*Task:*
Go through the records and copy each line where the string "residues" occurs.

[Data records]
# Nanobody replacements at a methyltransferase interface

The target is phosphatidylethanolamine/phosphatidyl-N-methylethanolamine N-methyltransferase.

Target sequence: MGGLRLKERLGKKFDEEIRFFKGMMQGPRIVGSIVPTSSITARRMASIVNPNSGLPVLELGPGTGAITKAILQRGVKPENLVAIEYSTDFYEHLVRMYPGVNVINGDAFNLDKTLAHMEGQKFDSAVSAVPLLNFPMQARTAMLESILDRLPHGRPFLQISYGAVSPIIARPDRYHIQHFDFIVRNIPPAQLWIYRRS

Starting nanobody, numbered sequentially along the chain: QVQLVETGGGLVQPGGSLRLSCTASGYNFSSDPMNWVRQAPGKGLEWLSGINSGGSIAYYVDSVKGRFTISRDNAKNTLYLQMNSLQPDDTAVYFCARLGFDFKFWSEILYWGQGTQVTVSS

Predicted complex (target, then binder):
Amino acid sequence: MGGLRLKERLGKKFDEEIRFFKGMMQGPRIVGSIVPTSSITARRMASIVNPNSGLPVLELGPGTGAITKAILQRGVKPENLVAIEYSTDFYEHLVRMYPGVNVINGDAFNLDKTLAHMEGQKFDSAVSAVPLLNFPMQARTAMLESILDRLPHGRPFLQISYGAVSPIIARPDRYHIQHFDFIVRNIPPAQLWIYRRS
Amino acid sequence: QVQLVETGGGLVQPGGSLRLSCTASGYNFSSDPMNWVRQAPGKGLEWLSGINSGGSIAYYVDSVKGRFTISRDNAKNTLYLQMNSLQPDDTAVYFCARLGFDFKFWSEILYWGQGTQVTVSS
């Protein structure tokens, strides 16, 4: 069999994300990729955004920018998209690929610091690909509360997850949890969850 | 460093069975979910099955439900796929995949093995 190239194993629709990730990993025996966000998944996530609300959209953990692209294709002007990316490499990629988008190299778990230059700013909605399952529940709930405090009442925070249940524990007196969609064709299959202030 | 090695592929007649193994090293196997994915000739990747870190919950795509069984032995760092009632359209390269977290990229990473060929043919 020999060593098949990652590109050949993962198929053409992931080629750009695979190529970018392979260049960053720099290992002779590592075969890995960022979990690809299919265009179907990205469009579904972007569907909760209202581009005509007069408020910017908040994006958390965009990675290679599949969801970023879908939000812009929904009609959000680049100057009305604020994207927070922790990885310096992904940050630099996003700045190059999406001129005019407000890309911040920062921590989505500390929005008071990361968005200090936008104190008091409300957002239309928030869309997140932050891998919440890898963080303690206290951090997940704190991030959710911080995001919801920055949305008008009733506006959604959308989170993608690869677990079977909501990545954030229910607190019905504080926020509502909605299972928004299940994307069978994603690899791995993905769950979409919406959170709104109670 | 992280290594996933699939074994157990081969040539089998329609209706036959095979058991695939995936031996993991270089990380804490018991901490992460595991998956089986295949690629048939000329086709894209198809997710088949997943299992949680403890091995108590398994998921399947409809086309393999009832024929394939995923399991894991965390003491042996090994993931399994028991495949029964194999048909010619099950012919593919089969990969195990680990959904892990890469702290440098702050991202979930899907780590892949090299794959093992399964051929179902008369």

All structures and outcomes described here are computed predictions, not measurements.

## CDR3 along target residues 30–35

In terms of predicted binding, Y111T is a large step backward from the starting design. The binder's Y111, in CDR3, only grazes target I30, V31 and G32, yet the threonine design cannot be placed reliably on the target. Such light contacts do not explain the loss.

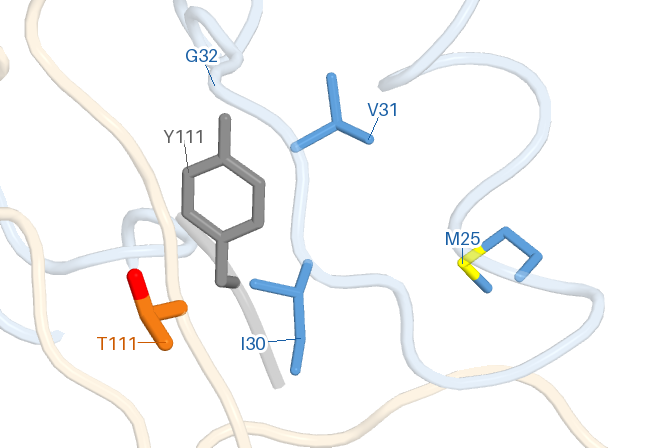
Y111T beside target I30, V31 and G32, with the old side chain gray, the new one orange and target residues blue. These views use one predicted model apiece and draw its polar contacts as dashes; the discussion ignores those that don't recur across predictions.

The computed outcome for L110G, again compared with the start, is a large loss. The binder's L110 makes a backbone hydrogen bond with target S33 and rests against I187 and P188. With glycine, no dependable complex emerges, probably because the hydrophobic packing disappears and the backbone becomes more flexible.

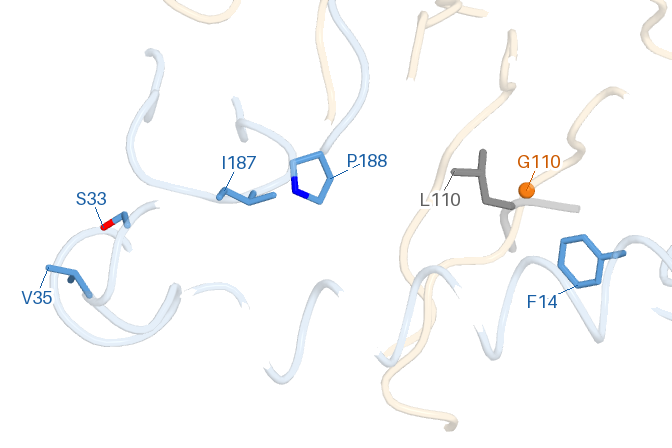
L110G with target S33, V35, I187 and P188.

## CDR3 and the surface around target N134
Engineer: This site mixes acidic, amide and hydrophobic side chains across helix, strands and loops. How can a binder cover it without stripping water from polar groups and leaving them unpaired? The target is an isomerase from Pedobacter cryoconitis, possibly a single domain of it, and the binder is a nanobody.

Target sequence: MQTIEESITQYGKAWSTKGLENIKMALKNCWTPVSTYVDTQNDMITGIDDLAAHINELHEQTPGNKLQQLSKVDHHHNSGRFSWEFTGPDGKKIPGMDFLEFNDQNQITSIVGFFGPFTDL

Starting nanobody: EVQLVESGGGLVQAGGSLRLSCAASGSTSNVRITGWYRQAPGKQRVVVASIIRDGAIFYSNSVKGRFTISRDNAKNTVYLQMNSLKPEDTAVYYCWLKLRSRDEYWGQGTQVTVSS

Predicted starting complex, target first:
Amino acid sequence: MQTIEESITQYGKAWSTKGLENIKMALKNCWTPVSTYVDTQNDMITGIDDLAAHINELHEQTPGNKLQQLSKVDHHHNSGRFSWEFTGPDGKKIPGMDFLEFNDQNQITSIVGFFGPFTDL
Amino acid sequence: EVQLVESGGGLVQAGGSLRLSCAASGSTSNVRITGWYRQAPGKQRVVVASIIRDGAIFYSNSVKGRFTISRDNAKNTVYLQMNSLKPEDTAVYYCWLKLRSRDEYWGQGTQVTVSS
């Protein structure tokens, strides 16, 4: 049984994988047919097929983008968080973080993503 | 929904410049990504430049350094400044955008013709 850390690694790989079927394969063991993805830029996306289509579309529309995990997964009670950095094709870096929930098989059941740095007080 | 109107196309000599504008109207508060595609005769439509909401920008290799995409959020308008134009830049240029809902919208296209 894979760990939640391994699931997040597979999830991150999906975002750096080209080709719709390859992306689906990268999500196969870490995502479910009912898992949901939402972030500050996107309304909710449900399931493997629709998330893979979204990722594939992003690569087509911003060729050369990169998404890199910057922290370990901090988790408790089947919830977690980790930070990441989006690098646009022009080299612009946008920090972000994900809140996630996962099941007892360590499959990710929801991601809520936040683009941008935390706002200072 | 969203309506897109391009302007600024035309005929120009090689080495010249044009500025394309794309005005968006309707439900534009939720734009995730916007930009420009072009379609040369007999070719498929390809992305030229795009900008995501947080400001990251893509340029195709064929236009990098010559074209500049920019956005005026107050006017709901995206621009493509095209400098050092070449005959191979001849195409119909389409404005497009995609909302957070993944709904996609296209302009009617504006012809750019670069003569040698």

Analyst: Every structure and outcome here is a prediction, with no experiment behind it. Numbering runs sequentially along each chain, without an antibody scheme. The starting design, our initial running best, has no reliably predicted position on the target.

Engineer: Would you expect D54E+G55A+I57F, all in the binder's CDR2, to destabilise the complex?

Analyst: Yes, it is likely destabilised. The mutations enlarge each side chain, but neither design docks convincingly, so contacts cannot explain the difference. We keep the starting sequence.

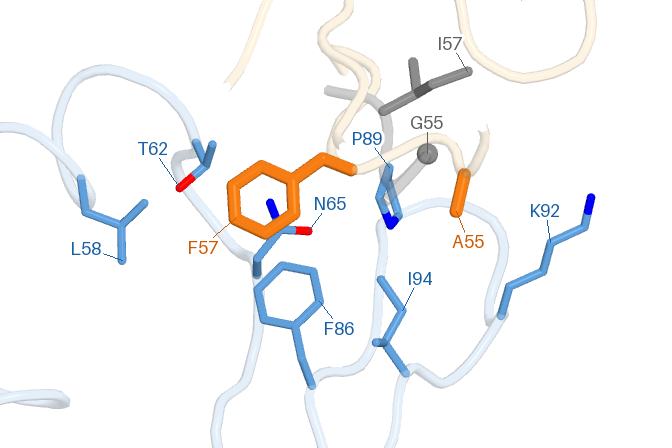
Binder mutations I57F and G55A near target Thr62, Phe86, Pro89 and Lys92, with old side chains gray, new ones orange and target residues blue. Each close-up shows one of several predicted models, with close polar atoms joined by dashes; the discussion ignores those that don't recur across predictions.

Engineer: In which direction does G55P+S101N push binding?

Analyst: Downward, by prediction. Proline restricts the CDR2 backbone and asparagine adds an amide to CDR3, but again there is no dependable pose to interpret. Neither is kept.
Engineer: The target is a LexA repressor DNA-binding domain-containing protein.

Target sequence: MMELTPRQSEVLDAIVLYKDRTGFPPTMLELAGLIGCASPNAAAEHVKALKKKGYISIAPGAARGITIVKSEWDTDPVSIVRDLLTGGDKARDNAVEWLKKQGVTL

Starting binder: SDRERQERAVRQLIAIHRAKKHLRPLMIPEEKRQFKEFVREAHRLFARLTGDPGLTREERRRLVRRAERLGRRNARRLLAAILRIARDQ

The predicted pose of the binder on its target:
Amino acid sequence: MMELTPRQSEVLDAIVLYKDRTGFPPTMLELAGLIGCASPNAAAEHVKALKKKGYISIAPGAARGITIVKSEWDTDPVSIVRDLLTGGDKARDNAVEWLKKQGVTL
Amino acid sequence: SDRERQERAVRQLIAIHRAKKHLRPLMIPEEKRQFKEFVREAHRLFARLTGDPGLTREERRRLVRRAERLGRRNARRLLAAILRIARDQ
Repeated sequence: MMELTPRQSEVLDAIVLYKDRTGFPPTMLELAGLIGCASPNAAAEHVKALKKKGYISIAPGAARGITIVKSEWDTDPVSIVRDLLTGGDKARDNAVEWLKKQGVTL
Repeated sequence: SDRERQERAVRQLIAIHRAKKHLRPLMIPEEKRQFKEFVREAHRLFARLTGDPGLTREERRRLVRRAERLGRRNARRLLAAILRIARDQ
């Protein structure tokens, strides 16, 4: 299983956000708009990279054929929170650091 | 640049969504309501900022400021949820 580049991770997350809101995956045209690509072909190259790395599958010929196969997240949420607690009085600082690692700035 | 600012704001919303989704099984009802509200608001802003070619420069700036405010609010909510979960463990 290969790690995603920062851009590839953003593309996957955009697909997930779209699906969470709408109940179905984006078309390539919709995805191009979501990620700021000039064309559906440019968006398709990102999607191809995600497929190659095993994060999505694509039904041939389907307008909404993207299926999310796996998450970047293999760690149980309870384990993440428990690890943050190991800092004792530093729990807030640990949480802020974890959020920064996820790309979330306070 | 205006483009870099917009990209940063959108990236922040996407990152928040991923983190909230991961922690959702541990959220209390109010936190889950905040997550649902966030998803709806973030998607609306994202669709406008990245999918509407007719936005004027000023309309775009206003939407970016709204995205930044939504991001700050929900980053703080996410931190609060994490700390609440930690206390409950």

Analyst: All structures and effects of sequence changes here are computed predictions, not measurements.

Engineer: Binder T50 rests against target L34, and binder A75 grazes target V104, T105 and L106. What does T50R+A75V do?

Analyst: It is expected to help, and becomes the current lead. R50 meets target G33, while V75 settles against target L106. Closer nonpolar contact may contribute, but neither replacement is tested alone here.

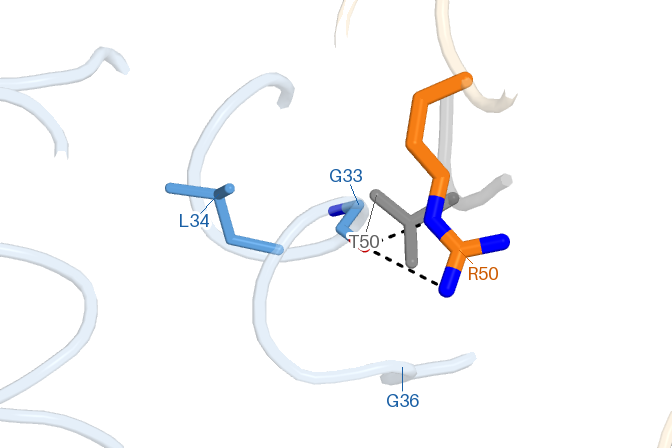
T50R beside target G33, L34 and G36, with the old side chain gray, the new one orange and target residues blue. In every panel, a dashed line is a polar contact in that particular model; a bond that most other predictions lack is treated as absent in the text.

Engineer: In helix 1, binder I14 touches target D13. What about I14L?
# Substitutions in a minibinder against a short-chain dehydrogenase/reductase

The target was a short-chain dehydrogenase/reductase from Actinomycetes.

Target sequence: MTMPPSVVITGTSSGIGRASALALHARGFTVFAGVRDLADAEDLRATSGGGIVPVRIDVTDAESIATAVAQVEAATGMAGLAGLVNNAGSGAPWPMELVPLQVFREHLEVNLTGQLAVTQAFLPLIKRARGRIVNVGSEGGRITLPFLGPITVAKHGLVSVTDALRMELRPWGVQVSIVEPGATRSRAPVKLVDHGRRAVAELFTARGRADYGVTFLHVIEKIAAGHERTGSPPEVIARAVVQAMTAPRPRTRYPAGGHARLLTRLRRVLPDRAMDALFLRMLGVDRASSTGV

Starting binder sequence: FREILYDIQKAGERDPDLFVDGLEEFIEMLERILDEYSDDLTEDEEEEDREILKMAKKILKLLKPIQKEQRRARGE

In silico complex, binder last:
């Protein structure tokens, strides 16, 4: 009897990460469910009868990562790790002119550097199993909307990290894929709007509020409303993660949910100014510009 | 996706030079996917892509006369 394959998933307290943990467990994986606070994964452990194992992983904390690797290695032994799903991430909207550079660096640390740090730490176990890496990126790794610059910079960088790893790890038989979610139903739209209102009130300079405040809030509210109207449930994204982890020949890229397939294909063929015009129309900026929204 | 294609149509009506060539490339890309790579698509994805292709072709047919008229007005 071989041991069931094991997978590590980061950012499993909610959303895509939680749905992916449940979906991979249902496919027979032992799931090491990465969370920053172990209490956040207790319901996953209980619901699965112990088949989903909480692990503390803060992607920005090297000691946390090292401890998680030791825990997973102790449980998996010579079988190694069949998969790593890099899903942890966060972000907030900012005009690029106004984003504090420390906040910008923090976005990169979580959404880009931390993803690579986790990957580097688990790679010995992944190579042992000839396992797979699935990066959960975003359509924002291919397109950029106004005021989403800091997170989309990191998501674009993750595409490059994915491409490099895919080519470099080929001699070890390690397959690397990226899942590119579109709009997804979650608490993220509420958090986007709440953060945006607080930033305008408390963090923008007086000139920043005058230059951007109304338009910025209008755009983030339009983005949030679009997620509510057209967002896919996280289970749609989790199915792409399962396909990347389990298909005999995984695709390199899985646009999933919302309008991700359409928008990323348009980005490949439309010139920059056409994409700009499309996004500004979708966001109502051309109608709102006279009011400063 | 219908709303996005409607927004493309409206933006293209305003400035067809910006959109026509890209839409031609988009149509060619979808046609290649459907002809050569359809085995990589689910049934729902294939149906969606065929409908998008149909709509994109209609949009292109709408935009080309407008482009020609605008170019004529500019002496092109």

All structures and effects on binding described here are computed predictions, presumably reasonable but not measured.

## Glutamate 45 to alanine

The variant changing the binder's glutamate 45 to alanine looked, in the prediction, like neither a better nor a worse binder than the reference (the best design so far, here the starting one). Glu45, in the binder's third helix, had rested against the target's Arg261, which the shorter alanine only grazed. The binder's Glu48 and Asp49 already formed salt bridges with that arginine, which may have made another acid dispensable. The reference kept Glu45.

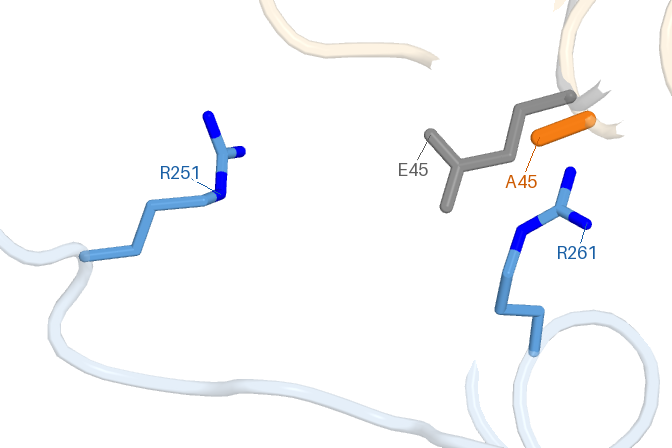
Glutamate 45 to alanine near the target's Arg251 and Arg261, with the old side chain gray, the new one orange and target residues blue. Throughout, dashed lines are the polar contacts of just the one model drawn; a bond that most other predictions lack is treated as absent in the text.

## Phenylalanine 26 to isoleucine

*Task response:*
## CDR3 along target residues 30–35
Y111T beside target I30, V31 and G32, with the old side chain gray, the new one orange and target residues blue. These views use one predicted model apiece and draw its polar contacts as dashes; the discussion ignores those that don't recur across predictions.
Binder mutations I57F and G55A near target Thr62, Phe86, Pro89 and Lys92, with old side chains gray, new ones orange and target residues blue. Each close-up shows one of several predicted models, with close polar atoms joined by dashes; the discussion ignores those that don't recur across predictions.
T50R beside target G33, L34 and G36, with the old side chain gray, the new one orange and target residues blue. In every panel, a dashed line is a polar contact in that particular model; a bond that most other predictions lack is treated as absent in the text.
Glutamate 45 to alanine near the target's Arg251 and Arg261, with the old side chain gray, the new one orange and target residues blue. Throughout, dashed lines are the polar contacts of just the one model drawn; a bond that most other predictions lack is treated as absent in the text.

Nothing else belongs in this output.